Le rapport au monde comme à l’art se développe ici en diverses touches qui palpitent entre le tangible et l’impalpable, entre le quotidien et que ce qu’en révèlent des peintres comme Matisse, Monet, Cézanne, Giotto et plus généralement la « mémoire récurrente » de l’art. Celui-ci dessine des reports où les formes, les couleurs, les personnages se mêlent à la réalité telle qu’elle est.
La poétesse évoque les différentes empreintes du temps, les dérives du réel, la “vérité” de l’art, la vie, la mort. Ils ne sont pas forcément où ils semblent les plus flagrants et en fragrances. A ce titre et par exemple : “Cézanne, penché sur sa toile, aurait maîtrisé /cette vue, pensas-tu : les bleus et les verts / et les ocres du proche et du lointain, cette posture / précaire de la danse, non la réunion / des corps dissemblables, des semblables, mais le maintien / séparé du corps et du sol”.
Et d’ajouter “tu pensais que tu pourrais / devenir ces collines, / ou bien être née de ces collines /ou bien que ton corps /avait été la maquette de ces collines.” Tout est écrit ainsi sans concession au plus près de l’épreuve existentielle et esthétique et reste suffisamment subtil pour faire lever bien des doutes.
Dans la fixité, l’espace est en dérive là où l’image multiplie les points de fuite et d’achoppement. Ondoient — de l’énergie à l’épuisement — l’illusion ou le désenchantement, le jeu du mensonge supposé de l’art et l’évidence du réel.

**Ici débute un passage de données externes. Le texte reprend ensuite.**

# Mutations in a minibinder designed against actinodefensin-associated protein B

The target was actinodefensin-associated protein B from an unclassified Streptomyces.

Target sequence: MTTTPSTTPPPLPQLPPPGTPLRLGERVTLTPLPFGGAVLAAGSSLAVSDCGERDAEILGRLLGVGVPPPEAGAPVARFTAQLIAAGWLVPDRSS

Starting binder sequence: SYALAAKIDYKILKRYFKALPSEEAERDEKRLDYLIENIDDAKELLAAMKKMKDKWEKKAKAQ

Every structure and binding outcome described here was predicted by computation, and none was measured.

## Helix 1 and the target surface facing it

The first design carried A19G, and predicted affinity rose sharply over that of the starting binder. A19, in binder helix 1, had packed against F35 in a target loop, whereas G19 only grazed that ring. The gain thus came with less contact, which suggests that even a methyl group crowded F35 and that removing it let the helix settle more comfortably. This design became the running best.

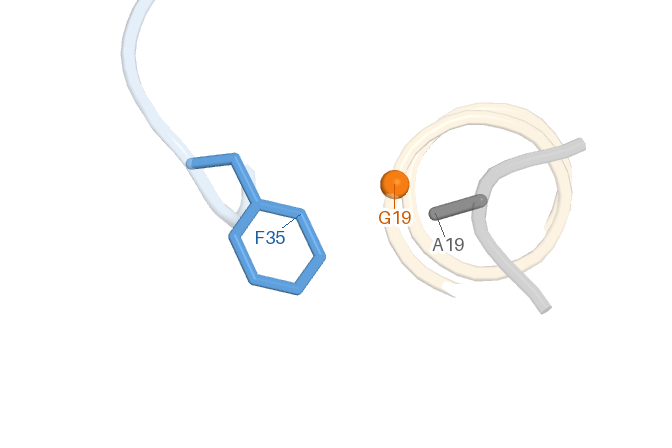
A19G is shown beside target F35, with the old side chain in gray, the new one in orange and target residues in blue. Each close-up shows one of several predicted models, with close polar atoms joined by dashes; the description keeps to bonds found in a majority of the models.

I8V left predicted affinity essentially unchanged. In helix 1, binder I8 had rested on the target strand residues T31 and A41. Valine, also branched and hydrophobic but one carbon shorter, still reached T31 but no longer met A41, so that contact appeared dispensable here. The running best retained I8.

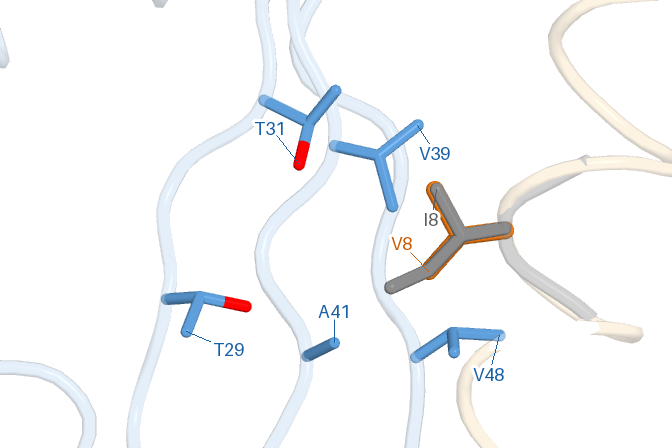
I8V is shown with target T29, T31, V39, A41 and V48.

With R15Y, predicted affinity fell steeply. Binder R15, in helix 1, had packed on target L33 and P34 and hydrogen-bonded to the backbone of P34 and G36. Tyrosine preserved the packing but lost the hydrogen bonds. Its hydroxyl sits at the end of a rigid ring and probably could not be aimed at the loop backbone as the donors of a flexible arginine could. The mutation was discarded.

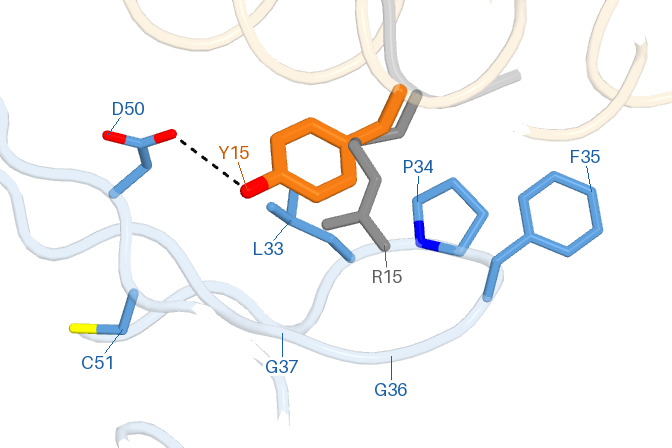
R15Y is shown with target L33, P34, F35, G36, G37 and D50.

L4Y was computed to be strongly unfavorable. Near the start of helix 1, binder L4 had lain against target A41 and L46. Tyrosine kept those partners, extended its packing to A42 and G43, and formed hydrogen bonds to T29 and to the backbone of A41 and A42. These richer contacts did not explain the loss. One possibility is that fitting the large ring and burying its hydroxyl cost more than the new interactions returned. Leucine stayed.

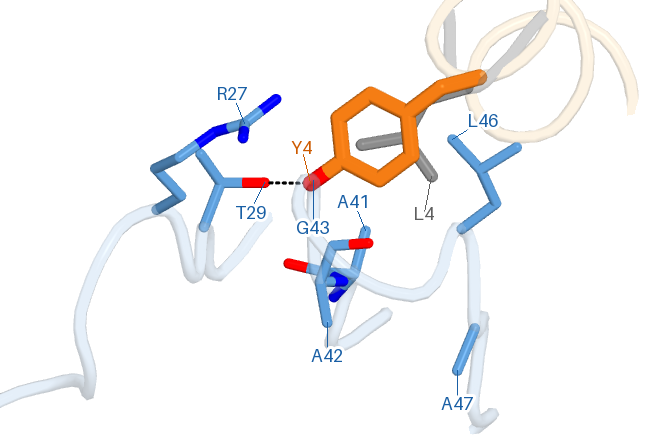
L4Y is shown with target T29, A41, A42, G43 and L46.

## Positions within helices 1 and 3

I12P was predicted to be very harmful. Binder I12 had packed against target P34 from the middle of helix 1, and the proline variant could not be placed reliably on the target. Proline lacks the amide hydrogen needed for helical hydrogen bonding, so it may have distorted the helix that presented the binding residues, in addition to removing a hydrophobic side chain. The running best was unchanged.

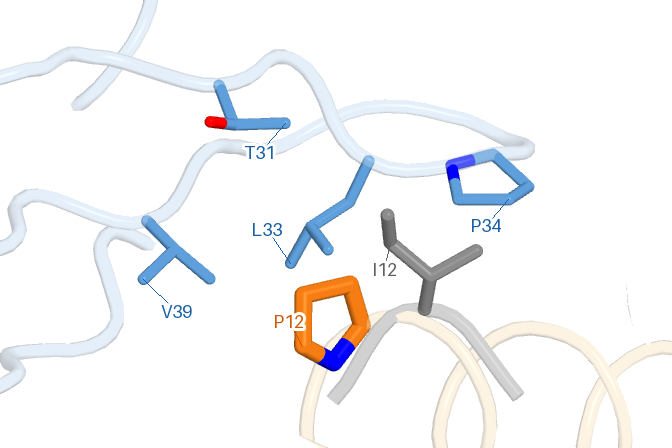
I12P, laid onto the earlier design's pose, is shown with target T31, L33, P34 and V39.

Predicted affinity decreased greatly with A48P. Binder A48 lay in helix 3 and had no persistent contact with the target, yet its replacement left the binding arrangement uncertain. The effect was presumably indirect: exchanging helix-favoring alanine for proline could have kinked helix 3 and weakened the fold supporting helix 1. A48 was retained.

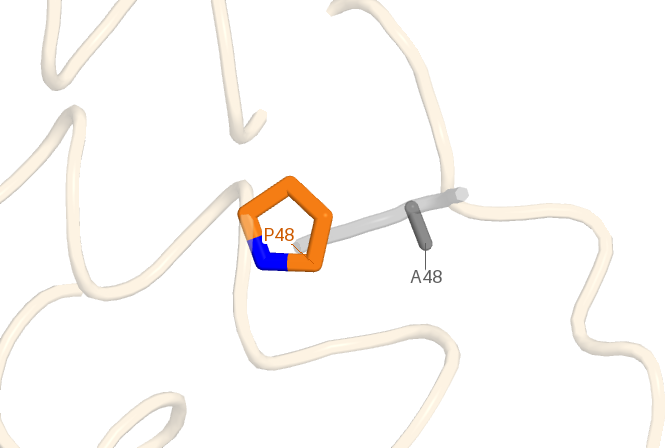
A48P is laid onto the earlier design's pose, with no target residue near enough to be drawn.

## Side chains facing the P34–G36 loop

L’œuvre est l’expression, l’observation, la contemplation à la fois d’une résistance, d’une progression, d’une retenue, d’une violence (contenue).
C’est un acte poétique vivant et prodigieux, il vibre du corps céleste et charnel en évolution d’où jaillissent les pulsations retenues de la tension de chair au sein d’auras là où le mystère sensible de la beauté reste irrésolu mais où l’art a plus que sont mot à “dire” ou à montrer.
jean-paul gavard-perret
Carol Snow, Artiste et modèle, traduit de l’anglais (États-Unis) par Maïtreyi et Nicolas Pesquès, Vignette de Gérald Thupinier, Unes Editions, Nice, 2019.